**DATA TO USE**
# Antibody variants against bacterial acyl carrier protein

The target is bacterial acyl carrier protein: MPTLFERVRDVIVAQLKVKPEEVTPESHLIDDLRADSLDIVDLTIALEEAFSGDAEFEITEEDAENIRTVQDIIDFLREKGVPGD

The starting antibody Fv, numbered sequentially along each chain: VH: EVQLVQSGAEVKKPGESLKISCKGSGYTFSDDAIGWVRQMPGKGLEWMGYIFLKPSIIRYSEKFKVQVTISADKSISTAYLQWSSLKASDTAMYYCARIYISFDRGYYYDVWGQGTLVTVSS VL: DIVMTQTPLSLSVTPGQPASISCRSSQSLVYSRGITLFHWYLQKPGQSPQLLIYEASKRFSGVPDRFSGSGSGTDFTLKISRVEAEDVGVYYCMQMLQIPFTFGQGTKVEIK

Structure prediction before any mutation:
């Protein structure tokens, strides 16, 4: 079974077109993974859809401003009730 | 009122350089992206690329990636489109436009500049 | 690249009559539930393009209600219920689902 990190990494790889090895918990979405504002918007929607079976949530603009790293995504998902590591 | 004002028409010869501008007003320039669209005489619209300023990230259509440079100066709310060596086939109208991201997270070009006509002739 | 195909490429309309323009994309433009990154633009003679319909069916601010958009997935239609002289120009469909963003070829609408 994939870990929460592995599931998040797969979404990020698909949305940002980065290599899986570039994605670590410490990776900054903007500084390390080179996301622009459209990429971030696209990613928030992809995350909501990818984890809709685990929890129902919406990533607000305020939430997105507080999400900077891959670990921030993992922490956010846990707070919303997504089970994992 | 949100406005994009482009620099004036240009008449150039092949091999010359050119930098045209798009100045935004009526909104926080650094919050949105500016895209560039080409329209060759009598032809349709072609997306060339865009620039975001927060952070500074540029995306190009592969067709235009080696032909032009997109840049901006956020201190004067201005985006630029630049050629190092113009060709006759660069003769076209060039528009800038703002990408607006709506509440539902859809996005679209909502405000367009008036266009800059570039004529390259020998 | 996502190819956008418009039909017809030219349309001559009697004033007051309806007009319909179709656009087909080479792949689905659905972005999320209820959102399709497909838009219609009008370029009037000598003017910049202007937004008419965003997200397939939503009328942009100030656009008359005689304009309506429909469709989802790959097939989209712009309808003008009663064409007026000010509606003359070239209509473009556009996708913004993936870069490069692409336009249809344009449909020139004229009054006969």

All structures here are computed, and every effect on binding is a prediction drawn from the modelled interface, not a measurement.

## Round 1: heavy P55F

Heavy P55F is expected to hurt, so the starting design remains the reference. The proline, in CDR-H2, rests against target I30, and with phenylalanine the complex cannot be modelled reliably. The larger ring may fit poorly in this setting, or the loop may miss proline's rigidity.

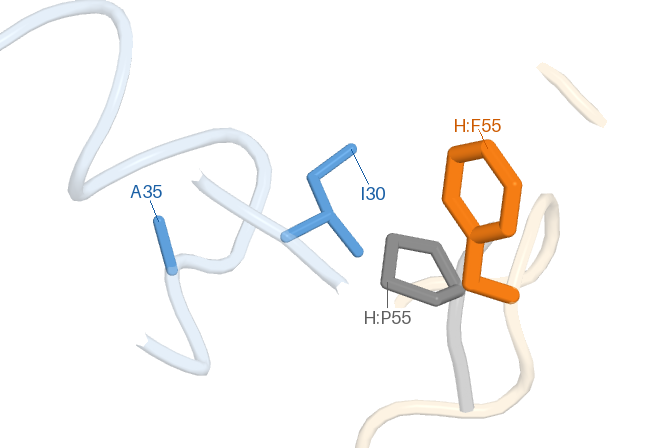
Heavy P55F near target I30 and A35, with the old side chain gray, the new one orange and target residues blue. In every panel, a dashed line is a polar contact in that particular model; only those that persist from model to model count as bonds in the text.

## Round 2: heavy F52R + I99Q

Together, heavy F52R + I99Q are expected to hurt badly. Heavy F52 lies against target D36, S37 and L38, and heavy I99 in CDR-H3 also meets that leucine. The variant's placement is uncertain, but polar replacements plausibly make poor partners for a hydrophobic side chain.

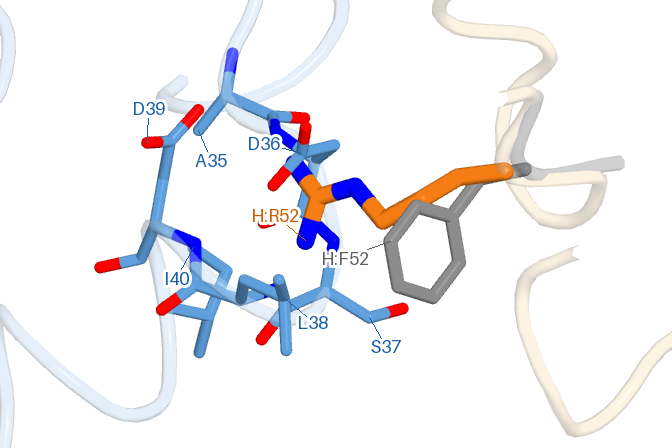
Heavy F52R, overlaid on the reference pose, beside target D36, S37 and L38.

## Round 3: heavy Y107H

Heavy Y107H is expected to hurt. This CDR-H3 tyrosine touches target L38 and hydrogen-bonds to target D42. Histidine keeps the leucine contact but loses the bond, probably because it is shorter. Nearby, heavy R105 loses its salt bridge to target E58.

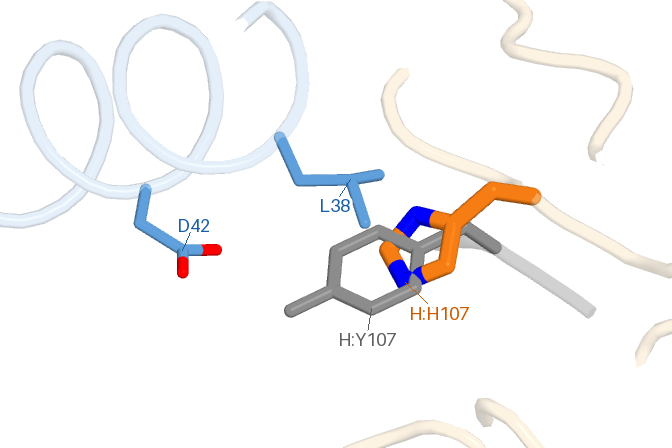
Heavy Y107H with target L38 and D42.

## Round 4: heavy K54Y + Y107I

**WHAT YOU WILL DO**
Take the line that contains "Heavy Y107H is" and every line after it up to the end of the records above, and restate them exactly, without the pictures.

**EXERCISE RESULT**
Heavy Y107H is expected to hurt. This CDR-H3 tyrosine touches target L38 and hydrogen-bonds to target D42. Histidine keeps the leucine contact but loses the bond, probably because it is shorter. Nearby, heavy R105 loses its salt bridge to target E58.

Heavy Y107H with target L38 and D42.

## Round 4: heavy K54Y + Y107I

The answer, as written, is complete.